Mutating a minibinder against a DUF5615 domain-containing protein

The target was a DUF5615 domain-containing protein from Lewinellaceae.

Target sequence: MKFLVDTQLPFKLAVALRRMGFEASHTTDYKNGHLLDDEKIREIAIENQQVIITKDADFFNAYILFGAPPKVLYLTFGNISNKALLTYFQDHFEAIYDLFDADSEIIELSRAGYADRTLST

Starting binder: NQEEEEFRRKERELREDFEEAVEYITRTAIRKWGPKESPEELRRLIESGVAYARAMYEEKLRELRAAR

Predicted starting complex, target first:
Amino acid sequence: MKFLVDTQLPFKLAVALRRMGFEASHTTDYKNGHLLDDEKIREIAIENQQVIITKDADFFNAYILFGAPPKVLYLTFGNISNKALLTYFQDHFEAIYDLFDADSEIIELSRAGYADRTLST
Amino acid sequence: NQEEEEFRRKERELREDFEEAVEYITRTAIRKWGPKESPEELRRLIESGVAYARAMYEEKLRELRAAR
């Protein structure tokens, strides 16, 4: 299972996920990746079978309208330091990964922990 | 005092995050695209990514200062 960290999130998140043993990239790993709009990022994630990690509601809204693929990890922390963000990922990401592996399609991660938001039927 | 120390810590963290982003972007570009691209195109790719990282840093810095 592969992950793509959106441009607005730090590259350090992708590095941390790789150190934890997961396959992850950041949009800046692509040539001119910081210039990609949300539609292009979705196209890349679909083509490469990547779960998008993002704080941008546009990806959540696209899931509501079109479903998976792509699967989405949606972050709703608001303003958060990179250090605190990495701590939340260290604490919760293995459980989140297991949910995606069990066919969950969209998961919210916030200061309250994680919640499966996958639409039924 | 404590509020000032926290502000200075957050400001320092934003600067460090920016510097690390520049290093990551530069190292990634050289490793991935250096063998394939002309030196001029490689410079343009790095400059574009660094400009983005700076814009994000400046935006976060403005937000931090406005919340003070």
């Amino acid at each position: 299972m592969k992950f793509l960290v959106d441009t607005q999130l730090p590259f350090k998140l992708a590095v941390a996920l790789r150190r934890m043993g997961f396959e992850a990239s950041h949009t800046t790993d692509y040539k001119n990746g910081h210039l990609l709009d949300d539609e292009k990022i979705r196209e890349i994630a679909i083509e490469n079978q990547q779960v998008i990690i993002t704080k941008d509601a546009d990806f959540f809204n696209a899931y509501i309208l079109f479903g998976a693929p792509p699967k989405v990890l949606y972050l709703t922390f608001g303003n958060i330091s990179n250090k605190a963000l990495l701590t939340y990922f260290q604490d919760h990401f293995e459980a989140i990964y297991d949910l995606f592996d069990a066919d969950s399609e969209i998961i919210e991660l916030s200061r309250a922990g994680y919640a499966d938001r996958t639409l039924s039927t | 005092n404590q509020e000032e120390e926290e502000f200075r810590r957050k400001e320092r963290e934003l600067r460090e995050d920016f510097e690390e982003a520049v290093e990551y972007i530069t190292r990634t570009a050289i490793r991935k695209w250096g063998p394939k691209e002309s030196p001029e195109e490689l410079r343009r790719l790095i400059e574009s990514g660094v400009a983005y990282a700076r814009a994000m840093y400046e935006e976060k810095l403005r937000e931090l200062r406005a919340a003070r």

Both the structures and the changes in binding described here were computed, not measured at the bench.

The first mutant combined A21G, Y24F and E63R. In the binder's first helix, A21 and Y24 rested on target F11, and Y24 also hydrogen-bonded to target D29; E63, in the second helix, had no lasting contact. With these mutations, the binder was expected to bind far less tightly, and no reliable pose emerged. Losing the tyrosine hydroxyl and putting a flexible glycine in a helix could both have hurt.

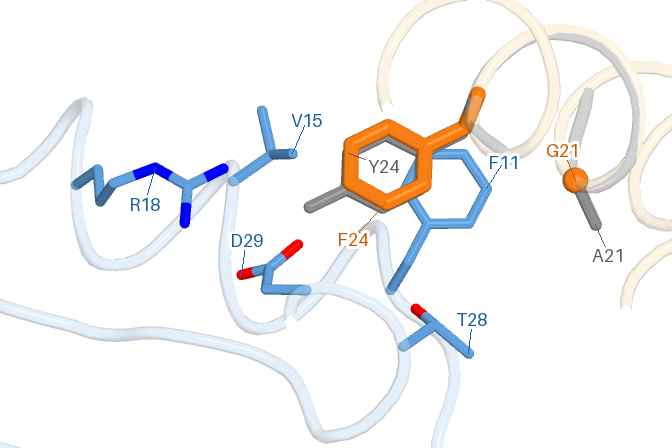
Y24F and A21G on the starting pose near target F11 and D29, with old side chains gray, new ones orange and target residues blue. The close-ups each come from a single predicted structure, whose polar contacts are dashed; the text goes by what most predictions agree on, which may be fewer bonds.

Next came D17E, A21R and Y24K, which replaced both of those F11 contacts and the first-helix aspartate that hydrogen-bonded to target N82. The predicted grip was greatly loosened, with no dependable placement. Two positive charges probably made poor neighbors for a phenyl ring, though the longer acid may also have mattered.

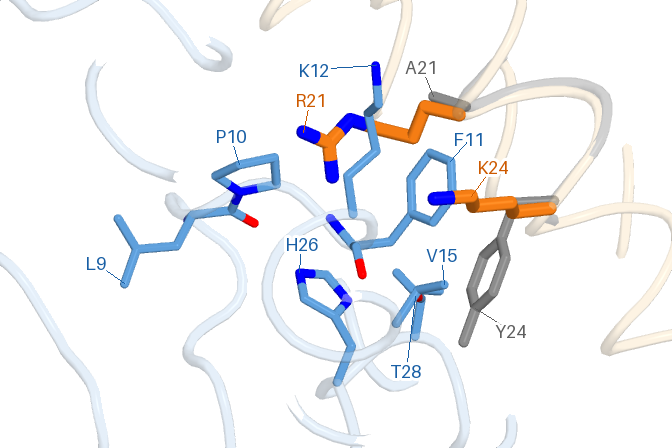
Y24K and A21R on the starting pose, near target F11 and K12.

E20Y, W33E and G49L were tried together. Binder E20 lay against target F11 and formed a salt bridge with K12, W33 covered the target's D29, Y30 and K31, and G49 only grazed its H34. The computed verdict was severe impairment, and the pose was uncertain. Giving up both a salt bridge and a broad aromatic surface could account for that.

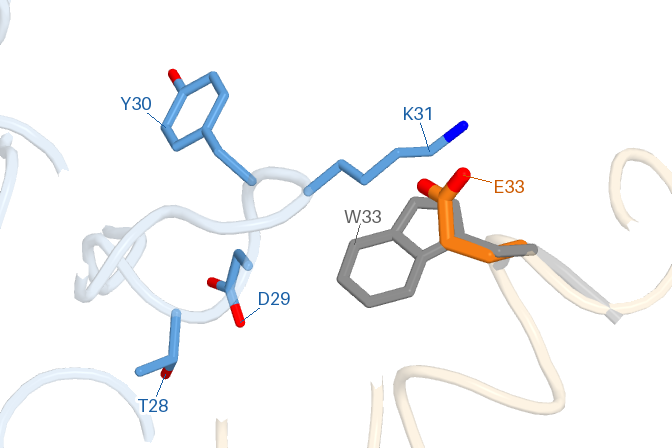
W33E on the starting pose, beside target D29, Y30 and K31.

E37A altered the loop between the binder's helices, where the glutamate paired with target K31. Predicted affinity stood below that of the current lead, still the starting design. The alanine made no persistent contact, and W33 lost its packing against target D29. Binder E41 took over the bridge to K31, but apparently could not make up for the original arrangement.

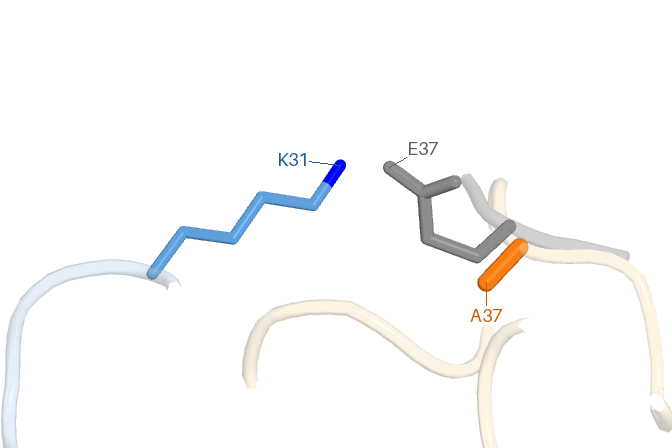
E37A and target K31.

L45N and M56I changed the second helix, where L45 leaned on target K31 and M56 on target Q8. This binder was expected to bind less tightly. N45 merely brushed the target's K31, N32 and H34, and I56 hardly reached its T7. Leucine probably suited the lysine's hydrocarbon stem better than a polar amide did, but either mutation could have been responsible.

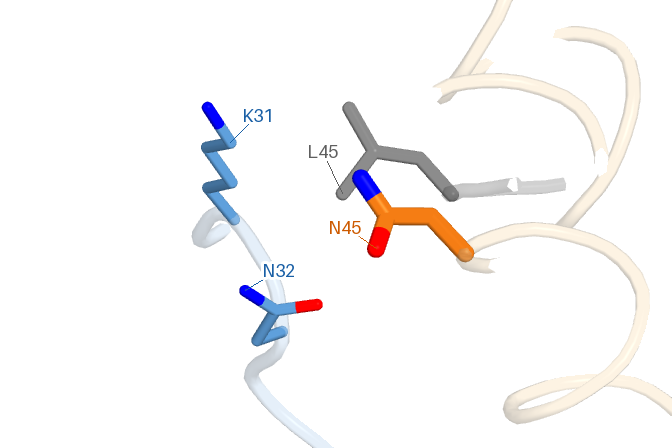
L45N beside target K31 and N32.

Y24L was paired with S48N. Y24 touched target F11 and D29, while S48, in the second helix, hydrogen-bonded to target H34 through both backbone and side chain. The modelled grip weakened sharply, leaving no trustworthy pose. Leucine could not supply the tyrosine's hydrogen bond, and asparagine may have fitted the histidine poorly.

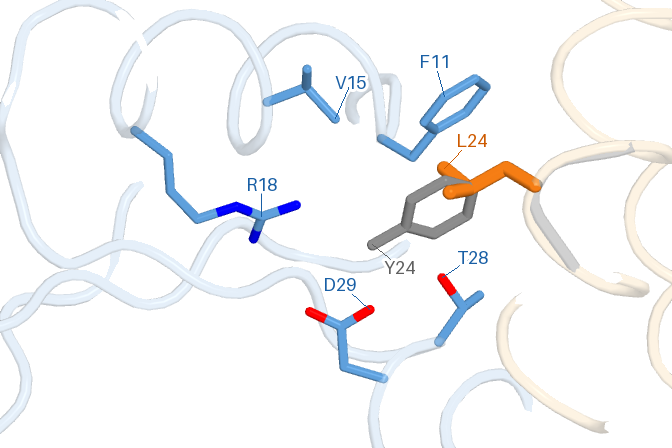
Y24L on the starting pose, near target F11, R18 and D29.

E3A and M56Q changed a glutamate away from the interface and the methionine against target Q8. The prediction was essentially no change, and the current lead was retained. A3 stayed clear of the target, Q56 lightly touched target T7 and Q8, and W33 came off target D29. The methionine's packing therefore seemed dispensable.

---

▶ What you need to do: Could the entries above be restated word for word, with the pictures left out?

▶ Answer space:
Mutating a minibinder against a DUF5615 domain-containing protein

The target was a DUF5615 domain-containing protein from Lewinellaceae.

Target sequence: MKFLVDTQLPFKLAVALRRMGFEASHTTDYKNGHLLDDEKIREIAIENQQVIITKDADFFNAYILFGAPPKVLYLTFGNISNKALLTYFQDHFEAIYDLFDADSEIIELSRAGYADRTLST

Starting binder: NQEEEEFRRKERELREDFEEAVEYITRTAIRKWGPKESPEELRRLIESGVAYARAMYEEKLRELRAAR

Predicted starting complex, target first:
Amino acid sequence: MKFLVDTQLPFKLAVALRRMGFEASHTTDYKNGHLLDDEKIREIAIENQQVIITKDADFFNAYILFGAPPKVLYLTFGNISNKALLTYFQDHFEAIYDLFDADSEIIELSRAGYADRTLST
Amino acid sequence: NQEEEEFRRKERELREDFEEAVEYITRTAIRKWGPKESPEELRRLIESGVAYARAMYEEKLRELRAAR
């Protein structure tokens, strides 16, 4: 299972996920990746079978309208330091990964922990 | 005092995050695209990514200062 960290999130998140043993990239790993709009990022994630990690509601809204693929990890922390963000990922990401592996399609991660938001039927 | 120390810590963290982003972007570009691209195109790719990282840093810095 592969992950793509959106441009607005730090590259350090992708590095941390790789150190934890997961396959992850950041949009800046692509040539001119910081210039990609949300539609292009979705196209890349679909083509490469990547779960998008993002704080941008546009990806959540696209899931509501079109479903998976792509699967989405949606972050709703608001303003958060990179250090605190990495701590939340260290604490919760293995459980989140297991949910995606069990066919969950969209998961919210916030200061309250994680919640499966996958639409039924 | 404590509020000032926290502000200075957050400001320092934003600067460090920016510097690390520049290093990551530069190292990634050289490793991935250096063998394939002309030196001029490689410079343009790095400059574009660094400009983005700076814009994000400046935006976060403005937000931090406005919340003070």
């Amino acid at each position: 299972m592969k992950f793509l960290v959106d441009t607005q999130l730090p590259f350090k998140l992708a590095v941390a996920l790789r150190r934890m043993g997961f396959e992850a990239s950041h949009t800046t790993d692509y040539k001119n990746g910081h210039l990609l709009d949300d539609e292009k990022i979705r196209e890349i994630a679909i083509e490469n079978q990547q779960v998008i990690i993002t704080k941008d509601a546009d990806f959540f809204n696209a899931y509501i309208l079109f479903g998976a693929p792509p699967k989405v990890l949606y972050l709703t922390f608001g303003n958060i330091s990179n250090k605190a963000l990495l701590t939340y990922f260290q604490d919760h990401f293995e459980a989140i990964y297991d949910l995606f592996d069990a066919d969950s399609e969209i998961i919210e991660l916030s200061r309250a922990g994680y919640a499966d938001r996958t639409l039924s039927t | 005092n404590q509020e000032e120390e926290e502000f200075r810590r957050k400001e320092r963290e934003l600067r460090e995050d920016f510097e690390e982003a520049v290093e990551y972007i530069t190292r990634t570009a050289i490793r991935k695209w250096g063998p394939k691209e002309s030196p001029e195109e490689l410079r343009r790719l790095i400059e574009s990514g660094v400009a983005y990282a700076r814009a994000m840093y400046e935006e976060k810095l403005r937000e931090l200062r406005a919340a003070r």

Both the structures and the changes in binding described here were computed, not measured at the bench.

The first mutant combined A21G, Y24F and E63R. In the binder's first helix, A21 and Y24 rested on target F11, and Y24 also hydrogen-bonded to target D29; E63, in the second helix, had no lasting contact. With these mutations, the binder was expected to bind far less tightly, and no reliable pose emerged. Losing the tyrosine hydroxyl and putting a flexible glycine in a helix could both have hurt.

Y24F and A21G on the starting pose near target F11 and D29, with old side chains gray, new ones orange and target residues blue. The close-ups each come from a single predicted structure, whose polar contacts are dashed; the text goes by what most predictions agree on, which may be fewer bonds.

Next came D17E, A21R and Y24K, which replaced both of those F11 contacts and the first-helix aspartate that hydrogen-bonded to target N82. The predicted grip was greatly loosened, with no dependable placement. Two positive charges probably made poor neighbors for a phenyl ring, though the longer acid may also have mattered.

Y24K and A21R on the starting pose, near target F11 and K12.

E20Y, W33E and G49L were tried together. Binder E20 lay against target F11 and formed a salt bridge with K12, W33 covered the target's D29, Y30 and K31, and G49 only grazed its H34. The computed verdict was severe impairment, and the pose was uncertain. Giving up both a salt bridge and a broad aromatic surface could account for that.

W33E on the starting pose, beside target D29, Y30 and K31.

E37A altered the loop between the binder's helices, where the glutamate paired with target K31. Predicted affinity stood below that of the current lead, still the starting design. The alanine made no persistent contact, and W33 lost its packing against target D29. Binder E41 took over the bridge to K31, but apparently could not make up for the original arrangement.

E37A and target K31.

L45N and M56I changed the second helix, where L45 leaned on target K31 and M56 on target Q8. This binder was expected to bind less tightly. N45 merely brushed the target's K31, N32 and H34, and I56 hardly reached its T7. Leucine probably suited the lysine's hydrocarbon stem better than a polar amide did, but either mutation could have been responsible.

L45N beside target K31 and N32.

Y24L was paired with S48N. Y24 touched target F11 and D29, while S48, in the second helix, hydrogen-bonded to target H34 through both backbone and side chain. The modelled grip weakened sharply, leaving no trustworthy pose. Leucine could not supply the tyrosine's hydrogen bond, and asparagine may have fitted the histidine poorly.

Y24L on the starting pose, near target F11, R18 and D29.

E3A and M56Q changed a glutamate away from the interface and the methionine against target Q8. The prediction was essentially no change, and the current lead was retained. A3 stayed clear of the target, Q56 lightly touched target T7 and Q8, and W33 came off target D29. The methionine's packing therefore seemed dispensable.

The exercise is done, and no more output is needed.